*EXERCISE*.
Look through the records below for the line with "In silico complex, binder" and the line with "## 1. Binder positions 49 and 60", then return those lines and all lines between, exactly.

*TASK MATERIAL*.
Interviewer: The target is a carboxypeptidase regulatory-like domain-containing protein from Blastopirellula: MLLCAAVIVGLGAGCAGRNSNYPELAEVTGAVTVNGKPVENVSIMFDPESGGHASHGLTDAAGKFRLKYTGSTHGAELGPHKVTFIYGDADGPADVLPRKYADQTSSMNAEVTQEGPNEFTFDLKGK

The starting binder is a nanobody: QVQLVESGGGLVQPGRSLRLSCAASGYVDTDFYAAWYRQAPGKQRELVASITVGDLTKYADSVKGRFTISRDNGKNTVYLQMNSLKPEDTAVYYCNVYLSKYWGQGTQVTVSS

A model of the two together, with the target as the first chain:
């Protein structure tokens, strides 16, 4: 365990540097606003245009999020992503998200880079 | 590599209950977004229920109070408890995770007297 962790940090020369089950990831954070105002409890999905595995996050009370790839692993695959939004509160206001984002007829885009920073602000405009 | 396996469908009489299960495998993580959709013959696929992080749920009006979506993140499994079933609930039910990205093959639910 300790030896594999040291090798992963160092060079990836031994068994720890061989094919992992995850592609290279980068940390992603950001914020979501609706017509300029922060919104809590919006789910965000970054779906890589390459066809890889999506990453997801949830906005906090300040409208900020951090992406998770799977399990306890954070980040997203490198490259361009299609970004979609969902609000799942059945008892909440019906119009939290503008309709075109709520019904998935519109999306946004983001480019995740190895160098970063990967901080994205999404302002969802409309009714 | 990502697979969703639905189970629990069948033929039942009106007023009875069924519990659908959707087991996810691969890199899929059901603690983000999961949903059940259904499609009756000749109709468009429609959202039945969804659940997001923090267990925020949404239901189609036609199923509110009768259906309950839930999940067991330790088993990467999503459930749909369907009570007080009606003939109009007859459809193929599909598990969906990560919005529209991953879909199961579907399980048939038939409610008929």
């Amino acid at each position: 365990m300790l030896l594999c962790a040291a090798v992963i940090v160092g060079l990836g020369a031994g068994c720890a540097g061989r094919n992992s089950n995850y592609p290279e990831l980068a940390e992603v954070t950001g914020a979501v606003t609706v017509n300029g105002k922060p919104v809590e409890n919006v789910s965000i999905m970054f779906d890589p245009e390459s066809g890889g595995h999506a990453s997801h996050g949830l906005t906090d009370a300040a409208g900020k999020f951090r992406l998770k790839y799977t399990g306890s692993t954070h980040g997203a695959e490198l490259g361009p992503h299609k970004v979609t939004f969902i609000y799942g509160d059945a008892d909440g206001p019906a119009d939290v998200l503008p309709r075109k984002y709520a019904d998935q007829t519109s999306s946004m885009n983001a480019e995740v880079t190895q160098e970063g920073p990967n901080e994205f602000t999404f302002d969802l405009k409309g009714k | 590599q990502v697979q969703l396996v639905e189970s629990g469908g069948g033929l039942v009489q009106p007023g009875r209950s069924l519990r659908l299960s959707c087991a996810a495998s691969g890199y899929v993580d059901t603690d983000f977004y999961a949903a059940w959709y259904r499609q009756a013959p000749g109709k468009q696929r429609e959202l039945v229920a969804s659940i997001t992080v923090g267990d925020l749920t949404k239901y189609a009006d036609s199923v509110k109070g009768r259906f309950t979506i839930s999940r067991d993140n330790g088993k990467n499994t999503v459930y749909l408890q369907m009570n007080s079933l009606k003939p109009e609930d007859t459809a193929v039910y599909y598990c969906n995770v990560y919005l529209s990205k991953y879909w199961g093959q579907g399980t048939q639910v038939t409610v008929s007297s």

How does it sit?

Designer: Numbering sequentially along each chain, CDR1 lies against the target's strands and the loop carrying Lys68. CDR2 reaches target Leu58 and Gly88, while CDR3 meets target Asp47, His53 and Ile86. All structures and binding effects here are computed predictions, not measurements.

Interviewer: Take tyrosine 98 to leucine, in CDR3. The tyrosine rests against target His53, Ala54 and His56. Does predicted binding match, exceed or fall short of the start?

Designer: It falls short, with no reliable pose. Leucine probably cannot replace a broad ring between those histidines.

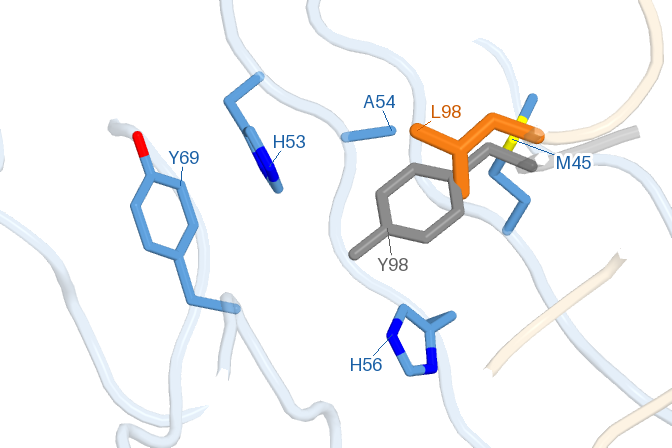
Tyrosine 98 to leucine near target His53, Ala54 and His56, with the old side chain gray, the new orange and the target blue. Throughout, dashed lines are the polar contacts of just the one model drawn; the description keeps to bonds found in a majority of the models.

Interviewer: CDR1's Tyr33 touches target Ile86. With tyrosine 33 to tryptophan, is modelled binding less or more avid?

==

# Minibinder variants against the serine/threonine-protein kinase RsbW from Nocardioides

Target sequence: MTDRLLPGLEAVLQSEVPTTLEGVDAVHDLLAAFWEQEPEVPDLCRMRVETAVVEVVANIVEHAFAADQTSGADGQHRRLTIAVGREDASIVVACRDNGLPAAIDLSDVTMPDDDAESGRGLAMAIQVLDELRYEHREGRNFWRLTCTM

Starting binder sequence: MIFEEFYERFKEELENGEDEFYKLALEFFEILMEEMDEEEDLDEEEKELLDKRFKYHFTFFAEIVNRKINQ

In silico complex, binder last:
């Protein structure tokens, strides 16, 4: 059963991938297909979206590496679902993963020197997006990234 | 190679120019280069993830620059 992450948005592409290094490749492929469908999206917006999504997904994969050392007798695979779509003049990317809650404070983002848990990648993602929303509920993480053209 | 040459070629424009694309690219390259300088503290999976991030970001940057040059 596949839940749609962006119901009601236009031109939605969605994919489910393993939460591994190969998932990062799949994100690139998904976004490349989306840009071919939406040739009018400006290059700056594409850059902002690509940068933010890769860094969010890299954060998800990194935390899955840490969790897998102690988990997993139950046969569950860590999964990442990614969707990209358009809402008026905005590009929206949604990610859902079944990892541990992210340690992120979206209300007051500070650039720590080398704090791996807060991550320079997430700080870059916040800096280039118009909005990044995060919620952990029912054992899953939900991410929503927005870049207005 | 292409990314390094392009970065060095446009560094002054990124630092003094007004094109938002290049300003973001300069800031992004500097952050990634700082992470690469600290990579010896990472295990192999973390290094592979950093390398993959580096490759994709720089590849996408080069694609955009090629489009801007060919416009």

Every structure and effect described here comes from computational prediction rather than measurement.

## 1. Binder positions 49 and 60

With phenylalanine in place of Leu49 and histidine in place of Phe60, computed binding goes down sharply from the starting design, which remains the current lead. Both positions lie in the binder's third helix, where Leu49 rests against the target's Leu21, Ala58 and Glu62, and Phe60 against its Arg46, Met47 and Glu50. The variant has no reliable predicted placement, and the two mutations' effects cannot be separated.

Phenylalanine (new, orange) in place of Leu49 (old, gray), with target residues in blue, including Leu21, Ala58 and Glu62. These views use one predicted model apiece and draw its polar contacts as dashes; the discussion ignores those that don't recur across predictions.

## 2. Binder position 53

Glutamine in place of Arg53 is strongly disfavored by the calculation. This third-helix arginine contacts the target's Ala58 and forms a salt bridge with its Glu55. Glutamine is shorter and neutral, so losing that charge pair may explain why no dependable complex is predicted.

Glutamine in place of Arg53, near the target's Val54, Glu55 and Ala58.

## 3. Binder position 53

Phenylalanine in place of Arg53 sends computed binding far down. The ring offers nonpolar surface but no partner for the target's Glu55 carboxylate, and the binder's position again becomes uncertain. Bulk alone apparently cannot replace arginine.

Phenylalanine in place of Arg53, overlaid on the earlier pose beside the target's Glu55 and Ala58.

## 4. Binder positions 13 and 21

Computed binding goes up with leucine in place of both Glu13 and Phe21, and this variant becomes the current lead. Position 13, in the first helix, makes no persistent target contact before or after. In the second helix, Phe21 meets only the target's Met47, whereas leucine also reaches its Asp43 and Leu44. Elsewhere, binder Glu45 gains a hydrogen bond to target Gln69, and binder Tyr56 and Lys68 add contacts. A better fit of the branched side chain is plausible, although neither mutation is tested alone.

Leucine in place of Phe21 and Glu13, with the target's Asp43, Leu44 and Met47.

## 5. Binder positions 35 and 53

---

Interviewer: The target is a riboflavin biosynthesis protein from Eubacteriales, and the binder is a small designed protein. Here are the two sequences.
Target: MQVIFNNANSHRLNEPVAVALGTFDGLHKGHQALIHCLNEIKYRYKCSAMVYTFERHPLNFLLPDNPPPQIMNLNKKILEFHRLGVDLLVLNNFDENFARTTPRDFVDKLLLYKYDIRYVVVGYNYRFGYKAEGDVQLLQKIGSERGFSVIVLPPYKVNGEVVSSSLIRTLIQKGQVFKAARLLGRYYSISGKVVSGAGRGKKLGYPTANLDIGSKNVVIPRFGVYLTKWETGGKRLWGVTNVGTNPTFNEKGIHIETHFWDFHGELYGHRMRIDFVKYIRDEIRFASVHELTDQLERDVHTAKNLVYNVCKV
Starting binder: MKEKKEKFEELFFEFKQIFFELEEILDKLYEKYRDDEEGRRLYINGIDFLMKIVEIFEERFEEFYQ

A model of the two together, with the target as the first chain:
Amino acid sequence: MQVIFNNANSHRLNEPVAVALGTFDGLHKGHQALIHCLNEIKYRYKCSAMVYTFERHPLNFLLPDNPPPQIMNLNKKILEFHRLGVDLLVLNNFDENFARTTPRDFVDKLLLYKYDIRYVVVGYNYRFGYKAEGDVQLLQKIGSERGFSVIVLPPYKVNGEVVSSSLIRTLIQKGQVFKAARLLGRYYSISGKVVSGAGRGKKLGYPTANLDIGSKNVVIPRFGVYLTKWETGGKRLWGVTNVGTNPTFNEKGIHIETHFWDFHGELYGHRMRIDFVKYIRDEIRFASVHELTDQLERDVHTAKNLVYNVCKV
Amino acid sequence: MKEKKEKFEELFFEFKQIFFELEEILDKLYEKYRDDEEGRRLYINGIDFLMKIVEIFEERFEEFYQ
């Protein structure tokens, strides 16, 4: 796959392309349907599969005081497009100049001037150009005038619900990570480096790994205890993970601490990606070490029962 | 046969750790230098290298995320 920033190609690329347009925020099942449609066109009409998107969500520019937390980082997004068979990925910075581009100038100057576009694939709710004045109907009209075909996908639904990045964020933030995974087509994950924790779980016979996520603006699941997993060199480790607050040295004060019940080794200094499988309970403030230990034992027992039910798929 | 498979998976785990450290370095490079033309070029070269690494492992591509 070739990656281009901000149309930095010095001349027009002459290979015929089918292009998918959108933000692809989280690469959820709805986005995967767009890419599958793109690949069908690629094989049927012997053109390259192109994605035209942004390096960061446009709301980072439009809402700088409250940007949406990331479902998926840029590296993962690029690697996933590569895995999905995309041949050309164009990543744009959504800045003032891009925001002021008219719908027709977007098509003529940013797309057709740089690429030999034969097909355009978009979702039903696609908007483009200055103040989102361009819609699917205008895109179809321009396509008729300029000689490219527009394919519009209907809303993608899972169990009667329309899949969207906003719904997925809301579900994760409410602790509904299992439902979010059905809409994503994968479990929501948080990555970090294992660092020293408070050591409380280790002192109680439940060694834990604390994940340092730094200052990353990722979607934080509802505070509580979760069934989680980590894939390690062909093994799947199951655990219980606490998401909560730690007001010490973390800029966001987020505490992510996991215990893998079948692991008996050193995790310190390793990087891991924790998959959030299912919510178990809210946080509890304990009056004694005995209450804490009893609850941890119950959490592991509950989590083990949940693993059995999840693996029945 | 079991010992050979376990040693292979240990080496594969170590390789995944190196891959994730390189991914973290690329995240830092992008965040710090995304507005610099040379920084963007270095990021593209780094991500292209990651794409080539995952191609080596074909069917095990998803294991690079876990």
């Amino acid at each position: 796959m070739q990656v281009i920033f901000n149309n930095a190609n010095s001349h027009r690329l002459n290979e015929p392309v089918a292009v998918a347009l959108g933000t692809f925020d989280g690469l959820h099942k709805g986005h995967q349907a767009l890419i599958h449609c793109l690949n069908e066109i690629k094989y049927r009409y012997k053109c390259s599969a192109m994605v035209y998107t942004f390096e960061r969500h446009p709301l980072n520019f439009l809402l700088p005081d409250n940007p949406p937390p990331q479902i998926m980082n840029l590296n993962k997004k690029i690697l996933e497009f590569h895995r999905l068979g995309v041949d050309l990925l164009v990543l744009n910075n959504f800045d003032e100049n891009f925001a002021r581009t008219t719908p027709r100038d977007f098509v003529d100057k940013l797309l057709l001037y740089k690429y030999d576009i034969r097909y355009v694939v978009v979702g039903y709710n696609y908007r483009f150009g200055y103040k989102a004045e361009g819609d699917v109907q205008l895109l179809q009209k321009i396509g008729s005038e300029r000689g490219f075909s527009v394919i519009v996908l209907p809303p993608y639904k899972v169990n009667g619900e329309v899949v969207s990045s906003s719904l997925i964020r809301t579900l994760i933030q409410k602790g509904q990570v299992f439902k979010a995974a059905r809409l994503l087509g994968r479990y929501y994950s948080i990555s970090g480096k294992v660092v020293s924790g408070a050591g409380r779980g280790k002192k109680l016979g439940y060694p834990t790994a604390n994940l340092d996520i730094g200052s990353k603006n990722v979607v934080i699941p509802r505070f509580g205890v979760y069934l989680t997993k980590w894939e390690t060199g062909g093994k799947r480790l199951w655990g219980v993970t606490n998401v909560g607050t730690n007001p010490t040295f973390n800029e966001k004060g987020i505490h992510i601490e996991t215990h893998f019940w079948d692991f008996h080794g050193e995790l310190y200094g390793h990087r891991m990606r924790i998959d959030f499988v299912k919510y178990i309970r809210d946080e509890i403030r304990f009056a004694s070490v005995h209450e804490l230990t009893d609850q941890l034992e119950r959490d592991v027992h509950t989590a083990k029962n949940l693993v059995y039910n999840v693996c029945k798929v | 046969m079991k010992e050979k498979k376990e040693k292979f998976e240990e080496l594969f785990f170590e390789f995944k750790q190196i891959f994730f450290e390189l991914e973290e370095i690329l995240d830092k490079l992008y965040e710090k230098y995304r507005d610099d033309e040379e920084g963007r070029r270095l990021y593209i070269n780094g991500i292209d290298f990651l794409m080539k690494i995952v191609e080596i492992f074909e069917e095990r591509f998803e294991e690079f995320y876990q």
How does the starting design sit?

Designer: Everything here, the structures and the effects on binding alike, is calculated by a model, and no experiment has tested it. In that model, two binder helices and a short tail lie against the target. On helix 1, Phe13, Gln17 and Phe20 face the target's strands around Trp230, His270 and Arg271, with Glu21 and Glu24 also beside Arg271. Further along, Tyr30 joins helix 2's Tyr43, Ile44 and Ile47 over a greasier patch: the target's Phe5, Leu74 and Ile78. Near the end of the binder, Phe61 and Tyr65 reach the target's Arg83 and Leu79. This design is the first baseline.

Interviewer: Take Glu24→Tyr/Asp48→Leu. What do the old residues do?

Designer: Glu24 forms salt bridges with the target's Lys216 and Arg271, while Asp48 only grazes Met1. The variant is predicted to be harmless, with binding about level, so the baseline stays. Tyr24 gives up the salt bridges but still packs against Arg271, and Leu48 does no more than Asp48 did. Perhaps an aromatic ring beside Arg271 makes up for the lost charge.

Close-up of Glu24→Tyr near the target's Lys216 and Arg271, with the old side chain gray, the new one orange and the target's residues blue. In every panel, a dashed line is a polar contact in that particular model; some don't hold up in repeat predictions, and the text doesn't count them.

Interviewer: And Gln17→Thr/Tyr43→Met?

*ANSWER TO THE PROBLEM*.
In silico complex, binder last:
């Protein structure tokens, strides 16, 4: 059963991938297909979206590496679902993963020197997006990234 | 190679120019280069993830620059 992450948005592409290094490749492929469908999206917006999504997904994969050392007798695979779509003049990317809650404070983002848990990648993602929303509920993480053209 | 040459070629424009694309690219390259300088503290999976991030970001940057040059 596949839940749609962006119901009601236009031109939605969605994919489910393993939460591994190969998932990062799949994100690139998904976004490349989306840009071919939406040739009018400006290059700056594409850059902002690509940068933010890769860094969010890299954060998800990194935390899955840490969790897998102690988990997993139950046969569950860590999964990442990614969707990209358009809402008026905005590009929206949604990610859902079944990892541990992210340690992120979206209300007051500070650039720590080398704090791996807060991550320079997430700080870059916040800096280039118009909005990044995060919620952990029912054992899953939900991410929503927005870049207005 | 292409990314390094392009970065060095446009560094002054990124630092003094007004094109938002290049300003973001300069800031992004500097952050990634700082992470690469600290990579010896990472295990192999973390290094592979950093390398993959580096490759994709720089590849996408080069694609955009090629489009801007060919416009």

Every structure and effect described here comes from computational prediction rather than measurement.

## 1. Binder positions 49 and 60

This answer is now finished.